La cardiochirurgia si trasforma

Una vera rivoluzione scuote la cardiochirurgia italiana. I 107 Centri attuali, con oltre mille cardiochirurghi, verranno ridotti di quasi il 50%. I criteri di selezione non sono ancora stati definiti, si procederà per accorpamento, cioè fusione. L'obbiettivo una maggiore efficienza ed efficacia e una riduzione dei costi. Le risorse disponibili sono limitate e la razionalizzazione è d'obbligo. Ne parliamo con Lorenzo Menicanti, da martedì scorso presidente della Società italiana di chirurgia cardiaca (Sicch), fondata nel 1967. Menicanti, 62 anni, nato ad Ivrea, è da anni a Milano direttore della seconda divisione di cardiochirurgia dell'Istituto di ricovero e cura a carattere scientifico San Donato, un Centro di eccellenza punto di riferimento non solo in Europa, ma anche negli Stati Uniti, dove Menicanti è ben conosciuto e stimato.
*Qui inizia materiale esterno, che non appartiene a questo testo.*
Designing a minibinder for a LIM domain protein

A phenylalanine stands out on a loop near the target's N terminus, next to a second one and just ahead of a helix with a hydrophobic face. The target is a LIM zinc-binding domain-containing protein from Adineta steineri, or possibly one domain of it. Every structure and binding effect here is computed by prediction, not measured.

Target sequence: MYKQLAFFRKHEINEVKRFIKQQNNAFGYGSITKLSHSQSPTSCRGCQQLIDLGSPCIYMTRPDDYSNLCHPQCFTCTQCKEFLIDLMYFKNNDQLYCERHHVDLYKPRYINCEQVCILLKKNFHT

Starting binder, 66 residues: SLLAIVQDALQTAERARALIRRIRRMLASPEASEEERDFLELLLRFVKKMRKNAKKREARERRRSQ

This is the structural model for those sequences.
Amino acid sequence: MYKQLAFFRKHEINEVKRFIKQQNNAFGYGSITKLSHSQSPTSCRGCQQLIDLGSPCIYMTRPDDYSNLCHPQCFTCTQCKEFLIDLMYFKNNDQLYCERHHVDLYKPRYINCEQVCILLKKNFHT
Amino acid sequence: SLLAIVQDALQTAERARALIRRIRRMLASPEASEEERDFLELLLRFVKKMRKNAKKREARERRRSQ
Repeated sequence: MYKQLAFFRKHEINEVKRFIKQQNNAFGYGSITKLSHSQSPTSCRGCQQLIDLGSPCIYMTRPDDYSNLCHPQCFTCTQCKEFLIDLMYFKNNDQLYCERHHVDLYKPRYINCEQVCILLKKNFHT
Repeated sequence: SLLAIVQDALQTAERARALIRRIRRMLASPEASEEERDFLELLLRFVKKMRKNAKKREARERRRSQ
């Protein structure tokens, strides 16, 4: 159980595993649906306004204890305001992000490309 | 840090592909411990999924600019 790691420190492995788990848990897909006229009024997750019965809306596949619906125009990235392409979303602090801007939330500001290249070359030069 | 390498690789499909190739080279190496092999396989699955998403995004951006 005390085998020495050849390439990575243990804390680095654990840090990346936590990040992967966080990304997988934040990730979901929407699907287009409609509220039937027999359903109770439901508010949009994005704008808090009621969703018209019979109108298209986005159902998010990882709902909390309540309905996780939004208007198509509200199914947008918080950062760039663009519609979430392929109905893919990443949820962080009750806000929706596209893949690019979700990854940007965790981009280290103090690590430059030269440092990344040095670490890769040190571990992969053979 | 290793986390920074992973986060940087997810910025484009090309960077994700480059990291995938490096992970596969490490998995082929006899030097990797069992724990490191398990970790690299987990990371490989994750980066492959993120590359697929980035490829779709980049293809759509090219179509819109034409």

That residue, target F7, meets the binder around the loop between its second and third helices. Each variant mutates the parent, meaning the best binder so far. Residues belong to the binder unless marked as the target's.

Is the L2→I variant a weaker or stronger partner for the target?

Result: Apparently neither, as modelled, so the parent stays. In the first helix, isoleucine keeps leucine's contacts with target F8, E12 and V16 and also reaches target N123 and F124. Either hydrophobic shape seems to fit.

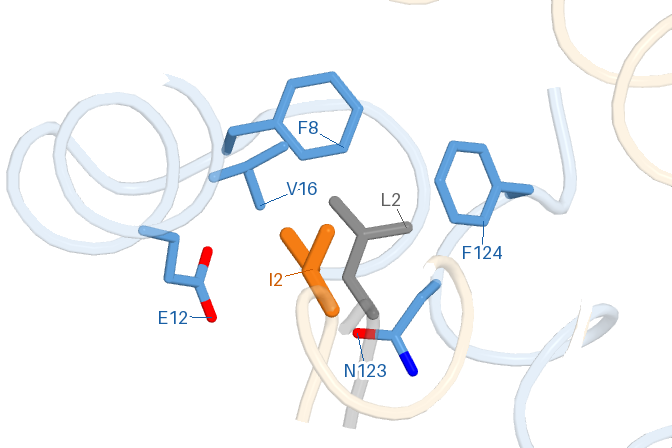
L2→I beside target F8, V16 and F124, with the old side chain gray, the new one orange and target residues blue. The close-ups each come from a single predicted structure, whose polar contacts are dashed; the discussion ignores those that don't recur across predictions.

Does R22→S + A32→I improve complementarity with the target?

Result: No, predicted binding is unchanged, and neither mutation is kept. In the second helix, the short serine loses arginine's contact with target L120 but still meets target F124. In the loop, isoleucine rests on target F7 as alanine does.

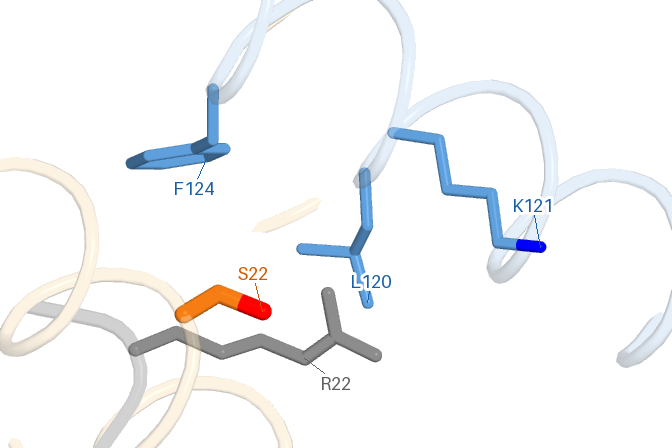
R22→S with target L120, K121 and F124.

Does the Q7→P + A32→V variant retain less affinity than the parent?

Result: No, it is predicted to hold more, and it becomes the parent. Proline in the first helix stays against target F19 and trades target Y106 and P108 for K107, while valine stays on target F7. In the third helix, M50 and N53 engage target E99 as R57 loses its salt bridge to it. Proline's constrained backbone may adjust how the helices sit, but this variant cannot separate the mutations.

«Il decreto del ministro Balduzzi introduce criteri tesi a migliorare l'efficienza. La Società Italiana di Cardiochirurgia - precisa Menicanti - ha sempre messo in evidenza l'elevato numero in Italia dei centri cardiochirurgici. Una riduzione può portare ad un contenimento dei costi. Occorre però ricordare che a volte centri molto piccoli hanno ottimi risultati. Altri che hanno una mortalità superiore alla media, trattano pazienti difficili che non hanno trovato risposte terapeutiche in altri ospedali. Il sistema più efficace per ridurre i costi e migliorare i risultati è offrire ai pazienti il trattamento più appropriato. Ciò che appare semplice e meno invasivo costringe spesso il paziente a sottoporsi ad altri interventi che impattano sulla sopravvivenza e la qualità di vita, oltre che sui costi». Ogni anno sono 45mila gli interventi cardiochirurgici in Italia , da alcuni anni, in leggera diminuzione.
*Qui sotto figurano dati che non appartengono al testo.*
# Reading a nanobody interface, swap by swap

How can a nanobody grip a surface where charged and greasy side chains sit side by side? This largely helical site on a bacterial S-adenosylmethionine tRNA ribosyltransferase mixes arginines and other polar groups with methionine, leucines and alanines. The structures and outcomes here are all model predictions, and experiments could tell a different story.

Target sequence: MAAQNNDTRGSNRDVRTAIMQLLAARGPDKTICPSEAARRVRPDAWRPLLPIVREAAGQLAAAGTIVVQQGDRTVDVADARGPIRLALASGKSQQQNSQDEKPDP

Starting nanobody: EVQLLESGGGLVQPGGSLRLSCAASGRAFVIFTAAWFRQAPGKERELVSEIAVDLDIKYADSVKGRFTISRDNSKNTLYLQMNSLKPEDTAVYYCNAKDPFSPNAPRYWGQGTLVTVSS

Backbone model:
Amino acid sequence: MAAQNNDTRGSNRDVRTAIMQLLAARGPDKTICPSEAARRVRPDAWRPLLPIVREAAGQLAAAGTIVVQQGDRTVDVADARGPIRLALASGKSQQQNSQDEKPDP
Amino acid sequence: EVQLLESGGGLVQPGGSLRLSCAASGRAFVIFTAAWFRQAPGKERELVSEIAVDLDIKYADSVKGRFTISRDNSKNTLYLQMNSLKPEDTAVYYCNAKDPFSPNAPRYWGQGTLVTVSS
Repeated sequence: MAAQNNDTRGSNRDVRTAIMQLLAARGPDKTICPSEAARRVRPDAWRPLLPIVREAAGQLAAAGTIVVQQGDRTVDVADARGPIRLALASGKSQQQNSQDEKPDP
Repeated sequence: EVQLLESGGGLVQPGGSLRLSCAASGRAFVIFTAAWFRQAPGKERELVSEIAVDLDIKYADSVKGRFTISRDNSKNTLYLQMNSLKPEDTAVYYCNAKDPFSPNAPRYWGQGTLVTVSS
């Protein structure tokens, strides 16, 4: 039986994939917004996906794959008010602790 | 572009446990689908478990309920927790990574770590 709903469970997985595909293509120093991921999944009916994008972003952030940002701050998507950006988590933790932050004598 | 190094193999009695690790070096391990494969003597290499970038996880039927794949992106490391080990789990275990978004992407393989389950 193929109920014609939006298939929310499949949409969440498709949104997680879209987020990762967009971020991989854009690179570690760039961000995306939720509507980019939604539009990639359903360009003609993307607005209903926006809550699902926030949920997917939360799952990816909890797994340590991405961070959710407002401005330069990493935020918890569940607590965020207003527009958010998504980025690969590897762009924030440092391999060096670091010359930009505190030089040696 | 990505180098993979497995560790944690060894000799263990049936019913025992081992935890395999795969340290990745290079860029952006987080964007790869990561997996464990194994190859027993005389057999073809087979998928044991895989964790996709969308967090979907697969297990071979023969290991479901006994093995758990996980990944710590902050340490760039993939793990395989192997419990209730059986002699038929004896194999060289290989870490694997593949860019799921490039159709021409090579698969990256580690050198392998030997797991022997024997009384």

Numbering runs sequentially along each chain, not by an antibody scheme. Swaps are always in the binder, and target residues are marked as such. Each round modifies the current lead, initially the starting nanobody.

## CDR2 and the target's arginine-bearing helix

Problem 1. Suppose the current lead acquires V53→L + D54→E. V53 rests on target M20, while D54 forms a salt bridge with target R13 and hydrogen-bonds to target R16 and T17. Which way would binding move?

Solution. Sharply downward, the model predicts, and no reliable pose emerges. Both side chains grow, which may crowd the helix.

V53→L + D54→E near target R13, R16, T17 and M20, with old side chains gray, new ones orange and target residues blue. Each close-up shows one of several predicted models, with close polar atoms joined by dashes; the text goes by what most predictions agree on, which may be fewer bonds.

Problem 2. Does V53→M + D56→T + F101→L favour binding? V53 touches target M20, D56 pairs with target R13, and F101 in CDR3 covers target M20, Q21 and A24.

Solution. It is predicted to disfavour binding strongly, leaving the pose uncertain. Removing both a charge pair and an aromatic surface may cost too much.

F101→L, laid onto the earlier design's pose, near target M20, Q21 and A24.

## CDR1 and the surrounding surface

«Questa flessione - precisa Menicanti - è comune a tutti i paesi occidentali ed è determinata da più fattori. La prevenzione e la terapia medica hanno indubbiamente migliorato la qualità di vita e diminuito l`incidenza della malattia aterosclerotica. Anche il diffondersi di altre tecniche di cura come l' angioplastica coronarica o l`impianto di protesi valvolari attraverso un catetere sono all'origine della riduzione del numero degli interventi che diminuiscono, ma cresce la loro complessità.Nonostante ciò i risultati sono in ulteriore miglioramento».
In Italia gli interventi di cardiochirurgia più frequenti sono il bypass aortocoronarico (35-40%), le valvole (30-35%), l'aorta toracica (10-15%). Oltre alle malformazioni congenite e alle neoplasie. Sempre più importante è la scelta dell'intervento più efficace. Lo ha ribadito anche a Los Angeles, l'American Heart Association .
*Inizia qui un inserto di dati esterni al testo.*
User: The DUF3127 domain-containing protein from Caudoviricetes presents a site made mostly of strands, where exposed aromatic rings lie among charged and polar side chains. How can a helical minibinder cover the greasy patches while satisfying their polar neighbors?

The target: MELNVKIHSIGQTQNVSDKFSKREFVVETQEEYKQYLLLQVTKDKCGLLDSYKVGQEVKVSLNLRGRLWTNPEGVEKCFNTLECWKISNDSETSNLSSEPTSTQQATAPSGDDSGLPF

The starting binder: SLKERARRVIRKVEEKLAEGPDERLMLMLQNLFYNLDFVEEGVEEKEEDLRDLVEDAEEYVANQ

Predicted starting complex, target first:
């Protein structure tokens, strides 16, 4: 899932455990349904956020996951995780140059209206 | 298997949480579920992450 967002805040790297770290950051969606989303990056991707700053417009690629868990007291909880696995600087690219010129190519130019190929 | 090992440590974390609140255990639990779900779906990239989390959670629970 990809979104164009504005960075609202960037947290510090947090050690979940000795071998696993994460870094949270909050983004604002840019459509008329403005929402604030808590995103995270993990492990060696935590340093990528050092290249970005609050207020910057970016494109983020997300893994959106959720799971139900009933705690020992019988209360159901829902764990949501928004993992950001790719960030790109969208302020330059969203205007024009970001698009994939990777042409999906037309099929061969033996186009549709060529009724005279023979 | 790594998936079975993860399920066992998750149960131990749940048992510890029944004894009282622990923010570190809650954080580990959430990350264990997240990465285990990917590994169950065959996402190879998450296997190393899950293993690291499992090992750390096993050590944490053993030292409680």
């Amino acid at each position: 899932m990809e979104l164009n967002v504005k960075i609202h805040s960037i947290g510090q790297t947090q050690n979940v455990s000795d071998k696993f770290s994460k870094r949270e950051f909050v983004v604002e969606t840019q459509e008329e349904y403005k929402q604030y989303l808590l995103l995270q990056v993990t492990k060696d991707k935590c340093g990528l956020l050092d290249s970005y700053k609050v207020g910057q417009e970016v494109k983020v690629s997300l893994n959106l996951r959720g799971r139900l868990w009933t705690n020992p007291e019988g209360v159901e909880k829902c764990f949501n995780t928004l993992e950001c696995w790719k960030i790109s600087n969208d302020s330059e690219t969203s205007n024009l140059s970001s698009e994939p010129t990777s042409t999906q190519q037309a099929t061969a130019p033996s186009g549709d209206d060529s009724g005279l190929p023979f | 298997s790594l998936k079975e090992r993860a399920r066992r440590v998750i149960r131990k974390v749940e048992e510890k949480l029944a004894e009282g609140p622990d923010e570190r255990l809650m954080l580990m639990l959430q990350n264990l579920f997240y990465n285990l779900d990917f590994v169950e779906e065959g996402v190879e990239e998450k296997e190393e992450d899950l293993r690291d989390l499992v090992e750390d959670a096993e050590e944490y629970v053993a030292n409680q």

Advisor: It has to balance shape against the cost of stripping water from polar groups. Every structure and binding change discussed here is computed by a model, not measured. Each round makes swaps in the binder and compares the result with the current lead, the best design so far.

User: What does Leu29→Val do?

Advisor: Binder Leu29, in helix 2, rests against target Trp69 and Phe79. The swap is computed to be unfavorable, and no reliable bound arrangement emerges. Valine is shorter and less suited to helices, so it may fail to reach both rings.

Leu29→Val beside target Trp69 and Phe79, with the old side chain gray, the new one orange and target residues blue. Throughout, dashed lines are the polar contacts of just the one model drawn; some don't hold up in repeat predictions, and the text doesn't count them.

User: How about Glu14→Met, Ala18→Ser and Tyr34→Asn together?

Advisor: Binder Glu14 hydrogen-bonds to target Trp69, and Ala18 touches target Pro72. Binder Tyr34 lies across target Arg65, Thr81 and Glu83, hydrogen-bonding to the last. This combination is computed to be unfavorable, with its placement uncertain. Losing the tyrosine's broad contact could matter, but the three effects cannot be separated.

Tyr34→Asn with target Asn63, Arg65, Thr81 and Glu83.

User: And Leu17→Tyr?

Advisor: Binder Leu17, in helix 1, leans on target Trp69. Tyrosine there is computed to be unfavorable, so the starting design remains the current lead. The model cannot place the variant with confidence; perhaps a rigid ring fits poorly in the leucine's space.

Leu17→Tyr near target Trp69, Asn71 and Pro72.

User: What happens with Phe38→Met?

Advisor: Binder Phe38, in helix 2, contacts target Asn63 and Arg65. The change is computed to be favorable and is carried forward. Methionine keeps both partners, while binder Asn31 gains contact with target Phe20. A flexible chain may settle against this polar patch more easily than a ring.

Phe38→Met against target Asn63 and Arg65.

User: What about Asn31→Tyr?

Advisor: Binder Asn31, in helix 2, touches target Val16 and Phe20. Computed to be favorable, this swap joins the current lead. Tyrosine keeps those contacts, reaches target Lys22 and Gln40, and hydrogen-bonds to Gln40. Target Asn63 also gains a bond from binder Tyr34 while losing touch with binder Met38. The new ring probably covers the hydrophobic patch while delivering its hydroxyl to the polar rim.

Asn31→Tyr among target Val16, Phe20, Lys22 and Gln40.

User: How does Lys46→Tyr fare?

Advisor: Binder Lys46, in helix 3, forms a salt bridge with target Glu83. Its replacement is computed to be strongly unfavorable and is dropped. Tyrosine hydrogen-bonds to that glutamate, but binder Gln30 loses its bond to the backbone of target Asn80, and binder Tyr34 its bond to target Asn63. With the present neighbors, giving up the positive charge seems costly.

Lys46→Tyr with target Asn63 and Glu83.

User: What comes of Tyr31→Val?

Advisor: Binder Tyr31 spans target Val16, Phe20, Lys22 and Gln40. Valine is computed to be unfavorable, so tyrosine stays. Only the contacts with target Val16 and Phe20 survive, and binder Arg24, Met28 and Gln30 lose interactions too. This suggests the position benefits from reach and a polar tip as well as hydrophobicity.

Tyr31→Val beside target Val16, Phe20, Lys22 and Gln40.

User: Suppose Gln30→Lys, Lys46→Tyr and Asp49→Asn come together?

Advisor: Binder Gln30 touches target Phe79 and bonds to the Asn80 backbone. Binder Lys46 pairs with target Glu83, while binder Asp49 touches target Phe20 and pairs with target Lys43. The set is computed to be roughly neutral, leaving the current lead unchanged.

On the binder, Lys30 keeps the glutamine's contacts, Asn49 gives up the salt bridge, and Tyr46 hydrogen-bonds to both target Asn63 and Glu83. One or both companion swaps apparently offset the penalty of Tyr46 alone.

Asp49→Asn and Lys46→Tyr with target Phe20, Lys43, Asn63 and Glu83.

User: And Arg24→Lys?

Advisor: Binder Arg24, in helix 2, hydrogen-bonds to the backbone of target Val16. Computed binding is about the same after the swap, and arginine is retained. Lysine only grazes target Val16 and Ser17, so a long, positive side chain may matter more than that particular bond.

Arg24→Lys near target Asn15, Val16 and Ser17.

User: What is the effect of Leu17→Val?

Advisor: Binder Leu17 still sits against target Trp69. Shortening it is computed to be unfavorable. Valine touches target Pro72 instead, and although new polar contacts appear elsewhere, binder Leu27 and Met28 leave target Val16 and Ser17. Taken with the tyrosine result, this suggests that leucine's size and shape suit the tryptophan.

«Il Syntax Trial a 5 anni, o il Freedom Study, hanno chiaramente dimostrato - ricorda Menicanti - che la terapia chirurgica, con byupass aortocoronarico, rispetto all'angioplastica coronarica, regala ai pazienti anni e qualità di vita. Nonostante questi dati più del 50% dei pazienti ricevono la terapia meno efficace. Da pochi anni sono entrati nell`uso clinico dispositivi ad altissimo costo, come le valvole aortiche che possono essere impiantate attraverso un catetere senza dover sottoporre il paziente ad un intervento tradizionale che prevede l`uso della circolazione extra corporea.

I dati degli studi che si occupano di questa procedura rispetto a quella tradizionale hanno dimostrato una uguale mortalità, ma una incidenza di ictus doppia. Quindi tale procedura va riservata a coloro che non possono assolutamente essere operati».